Nach den Feiertagen wird der Grosse Rat wieder einmal über das Kinderbetreuungsgesetz debattieren. Die Gemeindeammänner laufen dagegen Sturm, denn die Regierung beantragt erneut eine zwingende Beteiligung der öffentlichen Hand an der Finanzierung.

Nach einer langen Leidensgeschichte liegt dem Grossen Rat ein Gesetz zur Regelung der familienergänzenden Kinderbetreuung vor. Für die erste Sitzung nach den Feiertagen am 5. Januar ist die zweite Beratung traktandiert.

Viel ist von der Verpflichtung der Gemeinden, für ein flächendeckendes Angebot an Krippenplätzen zu sorgen, nicht übrig geblieben. Wohl steht nach der ersten Beratung die Verpflichtung, «den Zugang zu einem bedarfsgerechten Angebot sicherzustellen» nach wie vor im Gesetz. Was die finanzielle Beteiligung der Gemeinden betrifft, setzte sich im Grossen Rat aber eine unverbindliche Kann-Formulierung durch.

In seiner Botschaft für die zweite Beratung setzt sich der Regierungsrat aber über diesen Beschluss hinweg und beantragt erneut eine zwingende Beteiligung der öffentlichen Hand an der Finanzierung der Krippenangebote.

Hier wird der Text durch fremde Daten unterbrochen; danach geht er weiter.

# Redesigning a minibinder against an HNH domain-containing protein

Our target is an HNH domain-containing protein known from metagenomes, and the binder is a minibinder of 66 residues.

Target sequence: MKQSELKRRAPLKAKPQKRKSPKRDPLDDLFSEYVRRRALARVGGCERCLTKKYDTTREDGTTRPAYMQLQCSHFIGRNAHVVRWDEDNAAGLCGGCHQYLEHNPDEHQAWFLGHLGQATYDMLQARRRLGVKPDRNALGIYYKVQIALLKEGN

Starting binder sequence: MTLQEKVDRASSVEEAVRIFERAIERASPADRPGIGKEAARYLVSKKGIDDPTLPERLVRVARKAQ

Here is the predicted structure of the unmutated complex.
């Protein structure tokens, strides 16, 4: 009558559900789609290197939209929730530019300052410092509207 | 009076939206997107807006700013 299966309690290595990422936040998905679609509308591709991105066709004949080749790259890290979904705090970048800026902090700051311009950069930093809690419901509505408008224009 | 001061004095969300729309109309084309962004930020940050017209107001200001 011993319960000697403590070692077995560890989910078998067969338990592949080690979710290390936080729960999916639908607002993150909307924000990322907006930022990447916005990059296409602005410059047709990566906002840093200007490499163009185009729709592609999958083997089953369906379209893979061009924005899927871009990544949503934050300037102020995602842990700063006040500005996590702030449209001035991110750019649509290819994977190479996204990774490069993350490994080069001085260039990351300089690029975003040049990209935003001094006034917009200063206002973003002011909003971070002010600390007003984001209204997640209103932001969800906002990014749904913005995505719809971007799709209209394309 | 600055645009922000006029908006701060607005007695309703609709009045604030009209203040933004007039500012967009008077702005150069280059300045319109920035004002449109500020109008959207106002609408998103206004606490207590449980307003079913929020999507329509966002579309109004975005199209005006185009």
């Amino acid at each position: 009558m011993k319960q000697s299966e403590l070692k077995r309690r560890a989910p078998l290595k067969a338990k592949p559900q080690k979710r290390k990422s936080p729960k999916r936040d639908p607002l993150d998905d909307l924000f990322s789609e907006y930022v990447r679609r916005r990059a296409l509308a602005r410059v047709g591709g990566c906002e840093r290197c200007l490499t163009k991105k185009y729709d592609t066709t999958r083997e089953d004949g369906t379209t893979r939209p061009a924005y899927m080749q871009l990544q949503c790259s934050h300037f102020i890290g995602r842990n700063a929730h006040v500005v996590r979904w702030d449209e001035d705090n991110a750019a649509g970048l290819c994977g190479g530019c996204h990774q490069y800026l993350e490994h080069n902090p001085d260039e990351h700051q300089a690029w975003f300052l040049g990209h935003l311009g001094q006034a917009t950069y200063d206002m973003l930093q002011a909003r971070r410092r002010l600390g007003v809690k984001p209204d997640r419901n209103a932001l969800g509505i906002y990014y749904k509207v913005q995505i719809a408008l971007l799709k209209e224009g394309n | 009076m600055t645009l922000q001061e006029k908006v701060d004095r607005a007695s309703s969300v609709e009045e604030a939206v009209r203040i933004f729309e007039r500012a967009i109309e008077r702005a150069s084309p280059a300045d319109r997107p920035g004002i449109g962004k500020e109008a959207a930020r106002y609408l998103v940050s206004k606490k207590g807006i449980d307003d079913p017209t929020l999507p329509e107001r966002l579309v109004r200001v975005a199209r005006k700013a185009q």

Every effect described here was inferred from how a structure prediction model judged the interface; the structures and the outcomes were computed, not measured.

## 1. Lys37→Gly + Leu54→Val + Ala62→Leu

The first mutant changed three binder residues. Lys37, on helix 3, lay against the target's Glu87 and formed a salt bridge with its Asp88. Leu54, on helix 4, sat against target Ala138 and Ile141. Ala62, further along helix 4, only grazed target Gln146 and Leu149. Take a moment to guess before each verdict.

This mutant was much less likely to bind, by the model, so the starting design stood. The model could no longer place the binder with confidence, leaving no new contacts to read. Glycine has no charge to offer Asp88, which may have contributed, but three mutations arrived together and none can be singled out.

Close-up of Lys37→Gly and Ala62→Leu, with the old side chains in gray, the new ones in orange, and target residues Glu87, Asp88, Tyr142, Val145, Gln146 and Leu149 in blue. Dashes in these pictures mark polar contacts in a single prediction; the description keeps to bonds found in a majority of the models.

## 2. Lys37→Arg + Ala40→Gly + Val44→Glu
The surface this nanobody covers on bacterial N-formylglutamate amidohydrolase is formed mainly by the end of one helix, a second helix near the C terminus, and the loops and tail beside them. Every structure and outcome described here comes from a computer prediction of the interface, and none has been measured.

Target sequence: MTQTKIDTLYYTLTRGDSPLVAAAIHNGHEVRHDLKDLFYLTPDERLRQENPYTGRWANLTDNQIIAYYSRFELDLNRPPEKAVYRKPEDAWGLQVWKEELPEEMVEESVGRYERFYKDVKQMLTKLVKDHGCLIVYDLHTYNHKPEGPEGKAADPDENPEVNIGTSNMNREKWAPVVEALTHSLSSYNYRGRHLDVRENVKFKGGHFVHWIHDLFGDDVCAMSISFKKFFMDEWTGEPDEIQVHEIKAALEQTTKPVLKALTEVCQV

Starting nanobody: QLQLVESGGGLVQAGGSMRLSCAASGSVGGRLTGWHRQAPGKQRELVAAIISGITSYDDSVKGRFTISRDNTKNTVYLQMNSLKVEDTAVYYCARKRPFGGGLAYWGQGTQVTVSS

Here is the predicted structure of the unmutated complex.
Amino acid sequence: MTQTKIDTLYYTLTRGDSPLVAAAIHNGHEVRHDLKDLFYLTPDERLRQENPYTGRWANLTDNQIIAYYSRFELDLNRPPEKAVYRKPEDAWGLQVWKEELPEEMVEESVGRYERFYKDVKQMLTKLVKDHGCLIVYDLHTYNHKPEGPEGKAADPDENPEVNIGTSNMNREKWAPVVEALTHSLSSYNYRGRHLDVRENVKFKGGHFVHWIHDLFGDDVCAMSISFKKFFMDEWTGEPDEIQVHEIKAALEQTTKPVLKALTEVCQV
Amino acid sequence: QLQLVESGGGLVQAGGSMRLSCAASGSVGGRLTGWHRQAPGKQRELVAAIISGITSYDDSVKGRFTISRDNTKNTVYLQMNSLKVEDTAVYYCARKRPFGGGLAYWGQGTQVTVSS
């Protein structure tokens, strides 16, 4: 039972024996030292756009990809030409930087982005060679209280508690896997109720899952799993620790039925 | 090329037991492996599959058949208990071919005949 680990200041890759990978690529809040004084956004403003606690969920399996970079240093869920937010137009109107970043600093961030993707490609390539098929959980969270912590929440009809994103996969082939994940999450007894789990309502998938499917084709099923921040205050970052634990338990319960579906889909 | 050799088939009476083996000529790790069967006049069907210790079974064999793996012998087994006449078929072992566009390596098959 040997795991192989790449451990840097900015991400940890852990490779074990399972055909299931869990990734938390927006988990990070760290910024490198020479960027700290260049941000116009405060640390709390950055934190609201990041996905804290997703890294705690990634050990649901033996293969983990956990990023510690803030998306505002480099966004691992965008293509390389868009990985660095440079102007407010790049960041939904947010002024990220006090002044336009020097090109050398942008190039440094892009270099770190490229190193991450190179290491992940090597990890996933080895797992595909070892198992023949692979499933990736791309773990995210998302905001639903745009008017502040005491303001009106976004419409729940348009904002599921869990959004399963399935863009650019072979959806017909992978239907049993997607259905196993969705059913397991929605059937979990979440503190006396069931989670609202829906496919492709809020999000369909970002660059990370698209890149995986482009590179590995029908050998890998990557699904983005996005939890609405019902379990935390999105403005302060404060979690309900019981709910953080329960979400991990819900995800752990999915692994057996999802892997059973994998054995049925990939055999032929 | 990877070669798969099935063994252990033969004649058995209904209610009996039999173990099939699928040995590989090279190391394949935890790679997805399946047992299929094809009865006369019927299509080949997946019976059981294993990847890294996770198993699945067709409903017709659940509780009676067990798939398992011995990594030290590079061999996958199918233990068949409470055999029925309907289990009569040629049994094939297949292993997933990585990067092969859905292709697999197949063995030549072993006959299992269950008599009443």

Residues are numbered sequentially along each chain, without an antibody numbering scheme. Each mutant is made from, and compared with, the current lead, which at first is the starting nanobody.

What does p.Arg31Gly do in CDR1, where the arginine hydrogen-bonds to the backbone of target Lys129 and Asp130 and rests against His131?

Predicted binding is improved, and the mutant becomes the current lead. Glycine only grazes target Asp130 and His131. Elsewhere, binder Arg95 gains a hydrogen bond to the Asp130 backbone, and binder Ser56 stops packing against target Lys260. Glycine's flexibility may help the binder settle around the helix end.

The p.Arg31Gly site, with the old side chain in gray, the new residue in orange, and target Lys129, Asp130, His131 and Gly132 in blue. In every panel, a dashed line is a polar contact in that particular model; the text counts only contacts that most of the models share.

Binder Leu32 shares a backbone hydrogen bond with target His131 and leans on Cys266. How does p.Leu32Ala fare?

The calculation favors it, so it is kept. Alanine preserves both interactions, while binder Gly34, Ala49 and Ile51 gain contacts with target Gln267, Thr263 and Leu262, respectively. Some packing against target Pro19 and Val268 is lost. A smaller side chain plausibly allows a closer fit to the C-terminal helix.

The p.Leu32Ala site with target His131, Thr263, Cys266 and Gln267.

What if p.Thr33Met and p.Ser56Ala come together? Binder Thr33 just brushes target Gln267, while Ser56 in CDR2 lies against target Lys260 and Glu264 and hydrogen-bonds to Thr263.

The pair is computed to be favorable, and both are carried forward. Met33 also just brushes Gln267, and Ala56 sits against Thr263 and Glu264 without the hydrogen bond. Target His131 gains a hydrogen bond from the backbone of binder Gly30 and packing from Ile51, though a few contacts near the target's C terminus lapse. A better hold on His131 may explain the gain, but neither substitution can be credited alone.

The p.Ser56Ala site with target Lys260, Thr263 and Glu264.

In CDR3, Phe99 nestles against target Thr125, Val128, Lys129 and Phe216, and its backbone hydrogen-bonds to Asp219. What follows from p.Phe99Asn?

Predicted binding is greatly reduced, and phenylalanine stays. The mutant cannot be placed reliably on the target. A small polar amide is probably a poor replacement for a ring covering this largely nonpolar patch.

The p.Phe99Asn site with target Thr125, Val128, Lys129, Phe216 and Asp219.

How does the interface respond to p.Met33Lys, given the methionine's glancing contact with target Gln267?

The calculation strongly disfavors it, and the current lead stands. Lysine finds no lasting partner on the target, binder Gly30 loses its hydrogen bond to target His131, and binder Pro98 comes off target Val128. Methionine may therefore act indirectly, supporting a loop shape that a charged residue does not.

Das bringt die Gemeindeammänner in Rage.

In einem Schreiben an alle Mitglieder des Grossen Rats untermauert die Gemeindeammänner-Vereinigung, dass sie eine gesetzliche Regelung grundsätzlich ablehnt. Mit der doppelten Freiwilligkeit, also einer unverbindlichen Kann-Formulierung sowohl für das Krippenangebot an sich wie für die Beteiligung an dessen Finanzierung, könnten die Gemeinden zwar noch leben. Aber dafür bräuchte es gar kein neues Gesetz, damit würde nichts geregelt, das über den Status quo hinaus ginge.

Der Regierungsrat ignoriere in seiner Botschaft einfach die Ergebnisse der ersten Beratung im Parlament, begründet Renate Gautschy, Präsidentin der Ammännervereinigung, die Intervention bei den Grossratsmitgliedern. «Die Gemeinden wollen selbst bestimmen, ob und in welcher Form die Schaffung eines entsprechenden Angebots der familienergänzenden Kinderbetreuung sinnvoll und tragbar ist, ein Gesetz ist nicht notwendig», heisst es im Brief an die Parlamentarier.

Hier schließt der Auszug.